Non-Parameterized Sentence Embeddings

Abstract

The field of Natural Language Processing (NLP) has progressed rapidly in recent years due to the evolution of deep neural models and their constituent, word embeddings. While word embeddings are often used as a primary component, the ultimate goal of any NLP system is to capture the underlying linguistic characteristics of word sequences, including phrases, sentences, or paragraphs, that are ideal for an end task. To generate these kinds of embeddings, most NLP models rely on a mathematical operation, such as averaging or other pooling mechanisms, over smaller units such as words, morphemes, or even characters. However, these representations tend to be task-specific and typically perform poorly when transferred to other tasks. Consequently, different models have been proposed to generate general-purpose sentence embeddings to be used in a pretraining kind of protocol. The most notable differences between these models are the efficiency and performance trade-offs. However, to date, most proposed embedding models suffer from indifference toward underlying syntactic and semantic characteristics of the text.

To this end, in this dissertation, we develop an efficient sentence embedding model that is capable of capturing both syntactic and semantic properties. First, we use Discrete Cosine Transform (DCT) to compress word sequences in an order-preserving manner. The lower-order DCT coefficients represent the overall feature patterns in sentences, which result in suitable embeddings for tasks that could benefit from syntactic features. Our results in semantic probing tasks demonstrate that DCT embeddings indeed preserve more syntactic information compared with most commonly used approach, vector averaging. With practically equivalent complexity, the DCT model yields better overall performance in downstream classification tasks that correlate with syntactic features. This illustrates the capacity of DCT to preserve word-order information.

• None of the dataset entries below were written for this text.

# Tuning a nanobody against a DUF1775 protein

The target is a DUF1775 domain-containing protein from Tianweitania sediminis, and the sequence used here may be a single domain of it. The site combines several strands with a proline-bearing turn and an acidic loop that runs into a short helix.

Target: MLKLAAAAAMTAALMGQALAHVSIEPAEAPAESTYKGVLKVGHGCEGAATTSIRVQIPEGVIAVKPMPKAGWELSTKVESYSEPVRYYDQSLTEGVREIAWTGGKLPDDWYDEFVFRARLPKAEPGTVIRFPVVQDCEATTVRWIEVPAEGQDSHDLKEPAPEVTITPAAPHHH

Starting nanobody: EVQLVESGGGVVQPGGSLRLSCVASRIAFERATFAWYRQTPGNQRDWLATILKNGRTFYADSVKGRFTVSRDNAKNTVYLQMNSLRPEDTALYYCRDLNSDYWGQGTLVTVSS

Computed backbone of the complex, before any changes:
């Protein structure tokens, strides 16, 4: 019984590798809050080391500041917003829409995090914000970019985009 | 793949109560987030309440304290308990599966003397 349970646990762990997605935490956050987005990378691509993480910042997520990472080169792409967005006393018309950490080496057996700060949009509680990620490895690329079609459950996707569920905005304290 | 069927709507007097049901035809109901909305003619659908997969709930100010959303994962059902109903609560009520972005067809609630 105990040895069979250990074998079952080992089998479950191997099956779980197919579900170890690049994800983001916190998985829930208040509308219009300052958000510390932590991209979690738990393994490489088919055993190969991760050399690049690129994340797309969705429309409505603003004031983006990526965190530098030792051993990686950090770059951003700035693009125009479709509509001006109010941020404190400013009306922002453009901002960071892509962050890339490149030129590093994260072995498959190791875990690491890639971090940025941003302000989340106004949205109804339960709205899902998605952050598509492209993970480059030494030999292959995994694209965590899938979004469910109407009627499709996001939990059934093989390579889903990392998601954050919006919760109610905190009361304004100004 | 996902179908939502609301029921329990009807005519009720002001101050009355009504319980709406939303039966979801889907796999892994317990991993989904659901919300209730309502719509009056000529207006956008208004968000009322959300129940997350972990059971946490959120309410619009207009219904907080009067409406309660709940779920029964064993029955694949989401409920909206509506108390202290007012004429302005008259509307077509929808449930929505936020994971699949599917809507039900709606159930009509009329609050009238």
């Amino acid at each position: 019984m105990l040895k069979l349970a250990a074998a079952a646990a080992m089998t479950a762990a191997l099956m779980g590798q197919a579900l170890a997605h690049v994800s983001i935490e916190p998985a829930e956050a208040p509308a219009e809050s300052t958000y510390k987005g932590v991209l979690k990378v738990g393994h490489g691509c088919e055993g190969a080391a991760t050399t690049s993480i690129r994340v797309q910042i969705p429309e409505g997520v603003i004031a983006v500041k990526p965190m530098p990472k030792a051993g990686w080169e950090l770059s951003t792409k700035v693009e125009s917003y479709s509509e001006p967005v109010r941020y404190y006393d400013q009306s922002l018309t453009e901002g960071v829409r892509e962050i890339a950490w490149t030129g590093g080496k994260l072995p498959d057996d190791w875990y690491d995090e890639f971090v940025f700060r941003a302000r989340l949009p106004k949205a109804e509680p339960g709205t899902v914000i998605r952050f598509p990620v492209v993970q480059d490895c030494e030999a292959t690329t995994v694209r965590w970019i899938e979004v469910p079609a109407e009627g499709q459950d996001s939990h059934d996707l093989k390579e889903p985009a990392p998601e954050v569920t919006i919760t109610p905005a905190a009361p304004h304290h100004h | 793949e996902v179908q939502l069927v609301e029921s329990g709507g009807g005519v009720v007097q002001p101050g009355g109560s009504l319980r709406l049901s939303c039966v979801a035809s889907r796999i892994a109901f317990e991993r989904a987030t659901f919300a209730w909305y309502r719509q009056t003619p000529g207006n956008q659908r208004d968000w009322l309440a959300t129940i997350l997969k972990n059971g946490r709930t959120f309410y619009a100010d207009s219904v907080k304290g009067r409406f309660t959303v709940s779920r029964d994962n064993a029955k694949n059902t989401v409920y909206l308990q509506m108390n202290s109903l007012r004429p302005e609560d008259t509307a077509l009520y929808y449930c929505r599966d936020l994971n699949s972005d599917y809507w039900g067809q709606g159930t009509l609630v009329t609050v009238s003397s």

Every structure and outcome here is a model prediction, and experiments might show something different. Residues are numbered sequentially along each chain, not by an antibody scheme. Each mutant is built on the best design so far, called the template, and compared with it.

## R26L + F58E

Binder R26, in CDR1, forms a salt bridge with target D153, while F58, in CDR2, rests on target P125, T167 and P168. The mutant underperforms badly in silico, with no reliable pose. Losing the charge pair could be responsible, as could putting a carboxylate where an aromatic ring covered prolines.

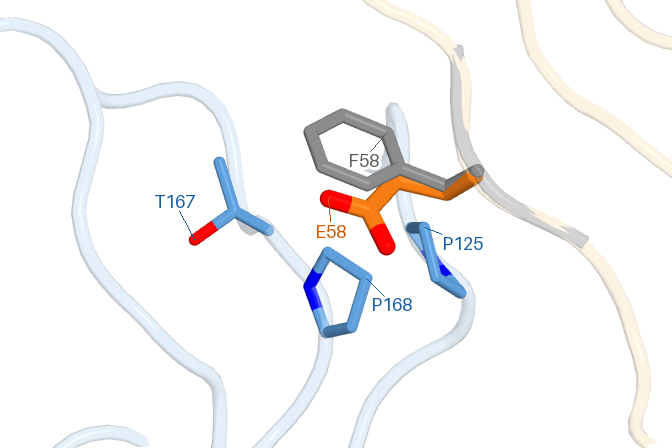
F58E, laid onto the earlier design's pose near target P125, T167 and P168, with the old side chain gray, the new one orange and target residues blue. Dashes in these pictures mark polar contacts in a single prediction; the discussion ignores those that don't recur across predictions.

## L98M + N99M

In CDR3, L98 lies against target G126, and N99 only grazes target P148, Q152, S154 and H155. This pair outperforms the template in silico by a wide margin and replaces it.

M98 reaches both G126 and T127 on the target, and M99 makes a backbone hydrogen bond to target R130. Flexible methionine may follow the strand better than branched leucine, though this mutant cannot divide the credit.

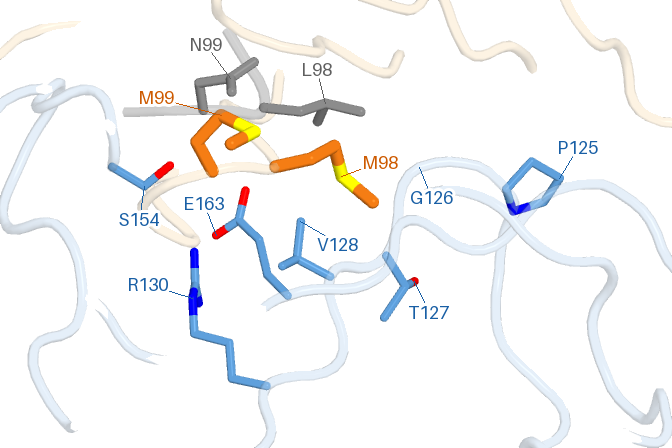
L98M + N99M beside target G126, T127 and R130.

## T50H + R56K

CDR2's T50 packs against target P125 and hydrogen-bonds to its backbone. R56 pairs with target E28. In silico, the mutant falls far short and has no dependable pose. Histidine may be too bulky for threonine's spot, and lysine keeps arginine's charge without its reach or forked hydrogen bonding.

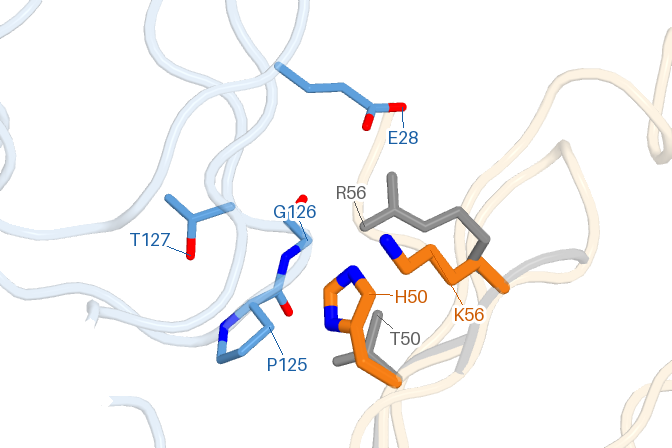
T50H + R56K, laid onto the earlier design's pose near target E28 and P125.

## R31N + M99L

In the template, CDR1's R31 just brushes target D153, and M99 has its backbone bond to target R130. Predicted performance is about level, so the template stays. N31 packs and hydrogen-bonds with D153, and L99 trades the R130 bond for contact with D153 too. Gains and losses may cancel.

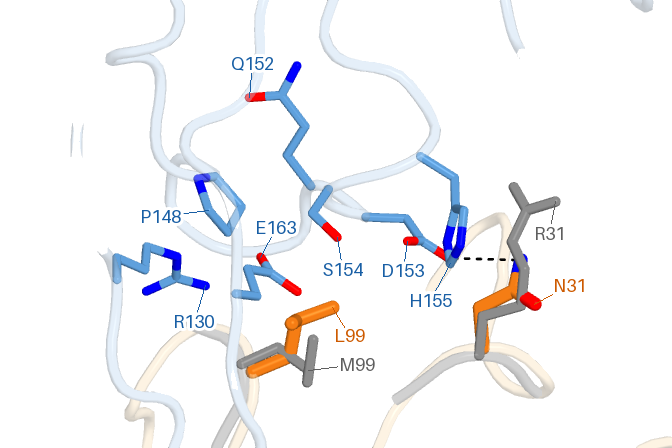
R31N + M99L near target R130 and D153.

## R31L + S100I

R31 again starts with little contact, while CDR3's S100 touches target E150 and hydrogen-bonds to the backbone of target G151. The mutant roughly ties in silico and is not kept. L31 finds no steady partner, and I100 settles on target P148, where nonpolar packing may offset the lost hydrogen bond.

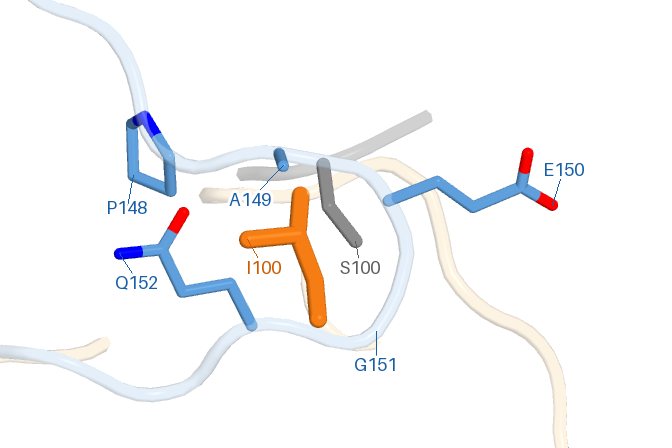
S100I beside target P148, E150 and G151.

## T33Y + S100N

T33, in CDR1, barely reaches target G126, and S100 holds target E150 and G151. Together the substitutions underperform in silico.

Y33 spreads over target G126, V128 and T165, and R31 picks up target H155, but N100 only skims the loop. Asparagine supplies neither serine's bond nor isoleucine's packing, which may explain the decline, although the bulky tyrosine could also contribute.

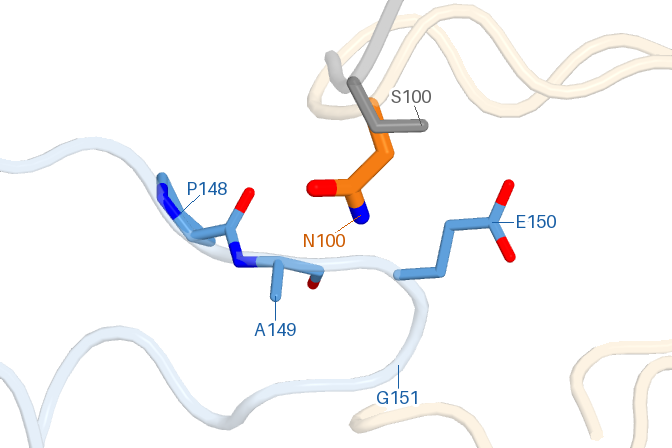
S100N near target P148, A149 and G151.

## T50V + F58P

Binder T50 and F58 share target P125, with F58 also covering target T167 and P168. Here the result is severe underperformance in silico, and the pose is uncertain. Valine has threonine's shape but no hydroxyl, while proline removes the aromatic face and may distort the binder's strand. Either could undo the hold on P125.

We further validate the efficiency of our DCT embedding in multi- and cross-lingual settings. Specifically, we investigate the generality of the representations across different languages that exhibit different linguistic properties as a language-independent model and a cross-lingual model. We empirically show that the performance of the DCT embeddings is comparable across different languages for all examined tasks. Moreover, in the cross-lingual setting, DCT embeddings resulted in superior performance in sentence translation retrieval compared to the other state-of-the-art models across all language pairs. These results reaffirmed the power of the structural properties encoded on the lower-order DCT coefficients which are used to generate the final fixed-length sentence

A major weakness of DCT, however, is loss of linguistic information, e.g. "man bitten by dog" embeddings rendered from the lower-order DCT coefficients are more similar to "man bites dog" embeddings than the semantically similar example "dog bites man". To address this deficiency, we propose to explicitly model linguistic information in the DCT framework using a block based representation protocol. The blocks reflect various levels of linguistic representation such as ngram chunk, syntactic dependencies and shallow semantic representations. Overall, our results show that augmenting the DCT encoding with Block-based representations improves performance relative to the vanilla baseline (sentence only encoding) for both probing and downstream classification tasks.